Saved entries:
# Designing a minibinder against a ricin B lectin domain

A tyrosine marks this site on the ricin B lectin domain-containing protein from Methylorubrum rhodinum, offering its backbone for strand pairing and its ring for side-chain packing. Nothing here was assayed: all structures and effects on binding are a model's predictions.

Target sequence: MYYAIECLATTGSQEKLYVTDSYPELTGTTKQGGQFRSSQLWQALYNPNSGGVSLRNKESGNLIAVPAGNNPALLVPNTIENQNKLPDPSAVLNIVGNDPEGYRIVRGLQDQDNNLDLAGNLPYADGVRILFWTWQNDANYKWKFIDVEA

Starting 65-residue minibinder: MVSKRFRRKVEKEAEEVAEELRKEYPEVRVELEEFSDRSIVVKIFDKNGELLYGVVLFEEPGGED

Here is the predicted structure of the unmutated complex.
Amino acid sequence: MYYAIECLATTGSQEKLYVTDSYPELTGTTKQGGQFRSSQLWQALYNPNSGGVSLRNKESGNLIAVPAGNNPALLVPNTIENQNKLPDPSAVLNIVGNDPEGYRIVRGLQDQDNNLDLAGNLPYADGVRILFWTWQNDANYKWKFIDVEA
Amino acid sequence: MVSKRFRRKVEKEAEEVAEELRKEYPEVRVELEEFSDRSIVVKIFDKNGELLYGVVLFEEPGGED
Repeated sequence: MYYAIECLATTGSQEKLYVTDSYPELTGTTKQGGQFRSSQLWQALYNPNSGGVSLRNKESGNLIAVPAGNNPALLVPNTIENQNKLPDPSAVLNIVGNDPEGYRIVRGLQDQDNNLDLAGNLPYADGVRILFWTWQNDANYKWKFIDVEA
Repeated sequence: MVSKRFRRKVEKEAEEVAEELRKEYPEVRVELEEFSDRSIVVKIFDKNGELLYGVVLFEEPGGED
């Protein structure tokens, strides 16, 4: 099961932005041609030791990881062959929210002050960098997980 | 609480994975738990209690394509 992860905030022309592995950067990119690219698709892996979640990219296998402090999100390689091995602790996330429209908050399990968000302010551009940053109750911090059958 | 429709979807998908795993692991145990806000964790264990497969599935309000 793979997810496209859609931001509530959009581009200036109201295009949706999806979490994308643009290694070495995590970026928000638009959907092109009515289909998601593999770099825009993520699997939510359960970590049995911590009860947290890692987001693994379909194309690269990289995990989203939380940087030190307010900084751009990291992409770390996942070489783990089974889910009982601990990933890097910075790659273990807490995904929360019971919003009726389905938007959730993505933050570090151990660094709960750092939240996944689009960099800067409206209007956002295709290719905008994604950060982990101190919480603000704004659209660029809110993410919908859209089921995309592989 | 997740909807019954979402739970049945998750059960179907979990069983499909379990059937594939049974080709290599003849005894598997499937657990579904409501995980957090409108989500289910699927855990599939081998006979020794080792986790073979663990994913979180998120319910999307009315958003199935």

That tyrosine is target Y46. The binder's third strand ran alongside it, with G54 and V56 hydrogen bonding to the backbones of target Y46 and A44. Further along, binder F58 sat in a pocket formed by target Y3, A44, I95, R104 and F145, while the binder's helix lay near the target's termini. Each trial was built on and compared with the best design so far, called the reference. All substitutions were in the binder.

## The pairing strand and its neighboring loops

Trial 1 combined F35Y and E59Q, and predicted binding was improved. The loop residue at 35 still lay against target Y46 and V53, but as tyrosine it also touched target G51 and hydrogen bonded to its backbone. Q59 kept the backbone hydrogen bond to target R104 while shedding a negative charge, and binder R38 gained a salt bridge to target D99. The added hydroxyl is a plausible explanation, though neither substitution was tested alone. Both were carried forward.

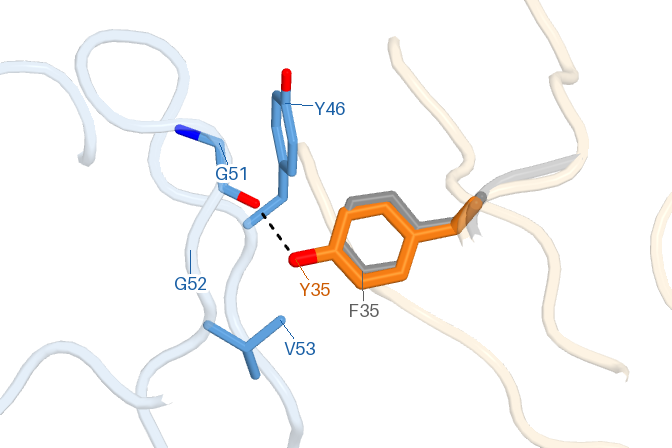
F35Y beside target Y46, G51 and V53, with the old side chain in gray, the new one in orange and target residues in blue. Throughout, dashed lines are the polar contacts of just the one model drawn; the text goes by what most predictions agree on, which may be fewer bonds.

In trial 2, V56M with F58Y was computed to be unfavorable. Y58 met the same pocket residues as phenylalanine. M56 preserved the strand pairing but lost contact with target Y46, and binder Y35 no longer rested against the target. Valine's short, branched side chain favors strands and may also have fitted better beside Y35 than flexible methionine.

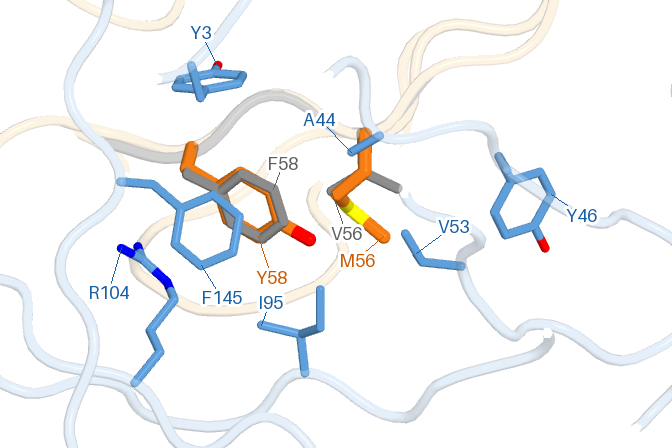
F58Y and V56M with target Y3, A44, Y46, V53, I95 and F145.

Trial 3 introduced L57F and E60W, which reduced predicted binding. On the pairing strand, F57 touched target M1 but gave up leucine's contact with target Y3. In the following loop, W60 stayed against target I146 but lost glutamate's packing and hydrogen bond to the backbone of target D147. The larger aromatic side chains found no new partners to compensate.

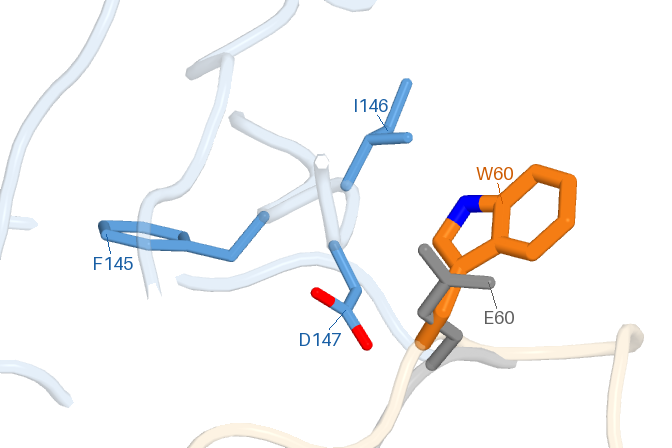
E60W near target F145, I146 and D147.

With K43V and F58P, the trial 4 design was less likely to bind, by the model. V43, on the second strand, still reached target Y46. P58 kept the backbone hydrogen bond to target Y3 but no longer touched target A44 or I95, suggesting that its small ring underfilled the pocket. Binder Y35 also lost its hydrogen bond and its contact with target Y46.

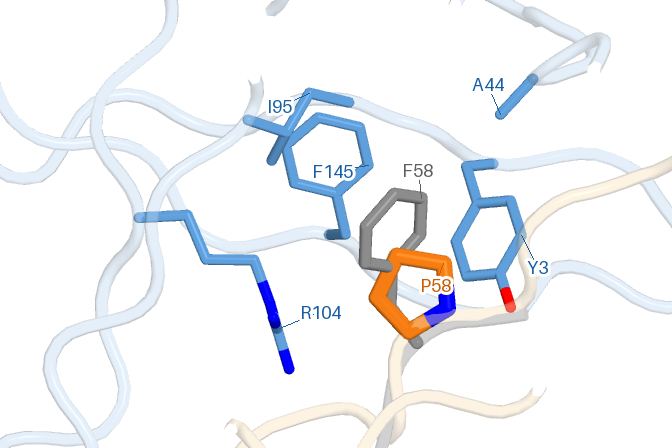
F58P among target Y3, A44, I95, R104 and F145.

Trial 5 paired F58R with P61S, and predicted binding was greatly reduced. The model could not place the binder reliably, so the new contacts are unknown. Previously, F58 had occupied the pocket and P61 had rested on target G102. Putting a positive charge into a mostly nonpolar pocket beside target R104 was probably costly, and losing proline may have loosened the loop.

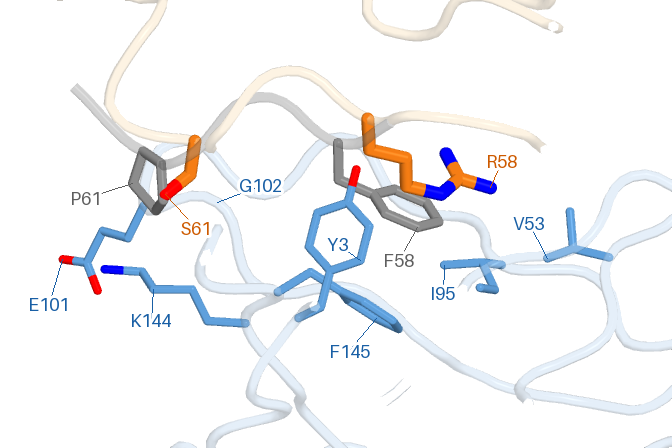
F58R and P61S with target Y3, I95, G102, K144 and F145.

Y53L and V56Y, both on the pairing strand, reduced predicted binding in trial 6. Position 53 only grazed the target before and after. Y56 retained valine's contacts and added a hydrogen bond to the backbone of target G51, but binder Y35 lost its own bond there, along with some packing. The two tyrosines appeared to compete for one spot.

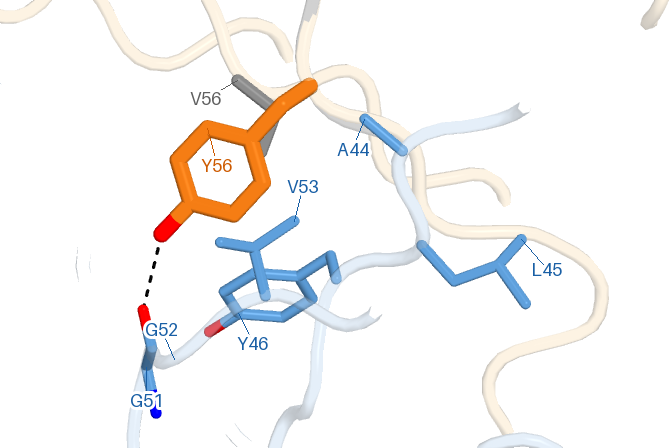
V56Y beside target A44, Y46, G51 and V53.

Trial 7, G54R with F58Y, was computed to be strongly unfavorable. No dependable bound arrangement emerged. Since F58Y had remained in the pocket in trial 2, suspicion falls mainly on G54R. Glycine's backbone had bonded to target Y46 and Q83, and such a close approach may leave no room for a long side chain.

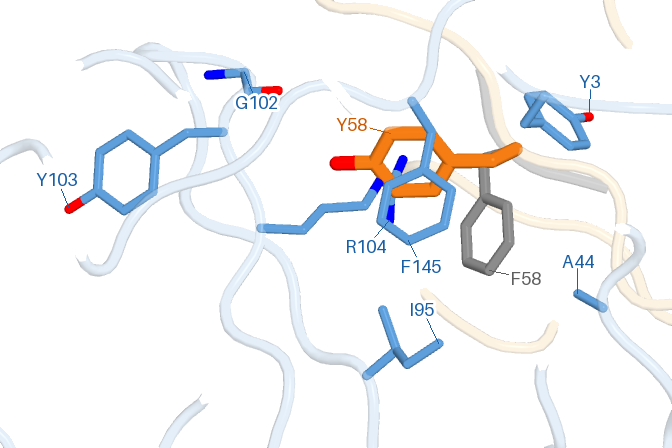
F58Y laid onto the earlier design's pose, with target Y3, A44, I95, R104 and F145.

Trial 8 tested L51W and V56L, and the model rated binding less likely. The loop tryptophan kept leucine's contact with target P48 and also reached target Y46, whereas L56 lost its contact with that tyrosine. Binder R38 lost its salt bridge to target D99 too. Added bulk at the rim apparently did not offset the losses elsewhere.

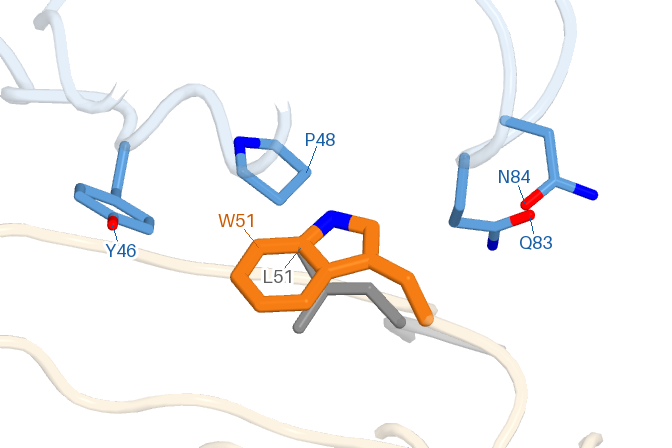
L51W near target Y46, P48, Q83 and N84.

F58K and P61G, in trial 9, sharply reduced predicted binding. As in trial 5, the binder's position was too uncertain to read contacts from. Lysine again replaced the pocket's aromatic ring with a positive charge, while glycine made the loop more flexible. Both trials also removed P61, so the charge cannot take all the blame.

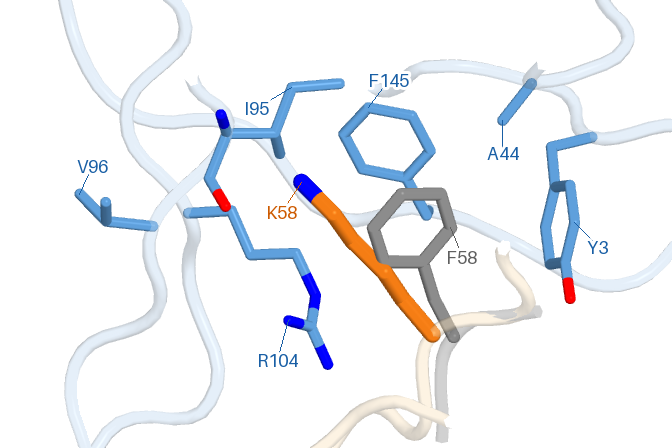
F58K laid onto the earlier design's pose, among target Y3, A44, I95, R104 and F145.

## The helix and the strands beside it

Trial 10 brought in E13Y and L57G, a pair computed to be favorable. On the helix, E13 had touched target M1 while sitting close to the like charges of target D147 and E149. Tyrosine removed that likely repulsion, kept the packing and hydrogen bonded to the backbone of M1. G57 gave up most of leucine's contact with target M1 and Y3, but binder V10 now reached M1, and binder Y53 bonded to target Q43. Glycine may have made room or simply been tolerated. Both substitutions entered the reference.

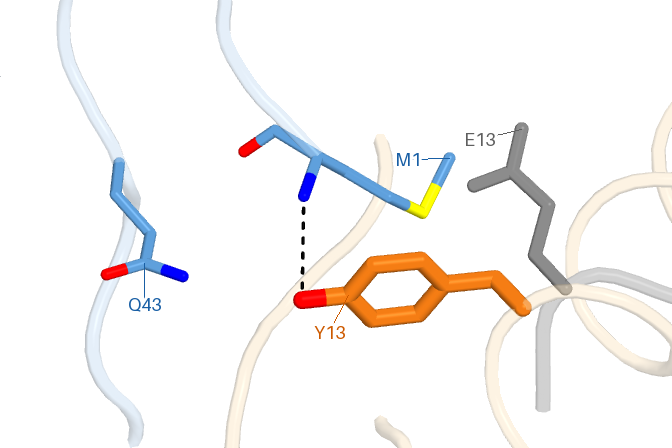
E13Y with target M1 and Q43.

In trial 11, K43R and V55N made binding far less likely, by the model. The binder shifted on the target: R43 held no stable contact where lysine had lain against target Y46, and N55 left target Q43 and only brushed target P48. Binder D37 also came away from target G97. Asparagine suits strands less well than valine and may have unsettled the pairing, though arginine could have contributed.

▶ DESCRIPTION OF THE TASK
Report the number of lines in the records that include the string "reached", and write no other words.

▶ EXERCISE RESULT
3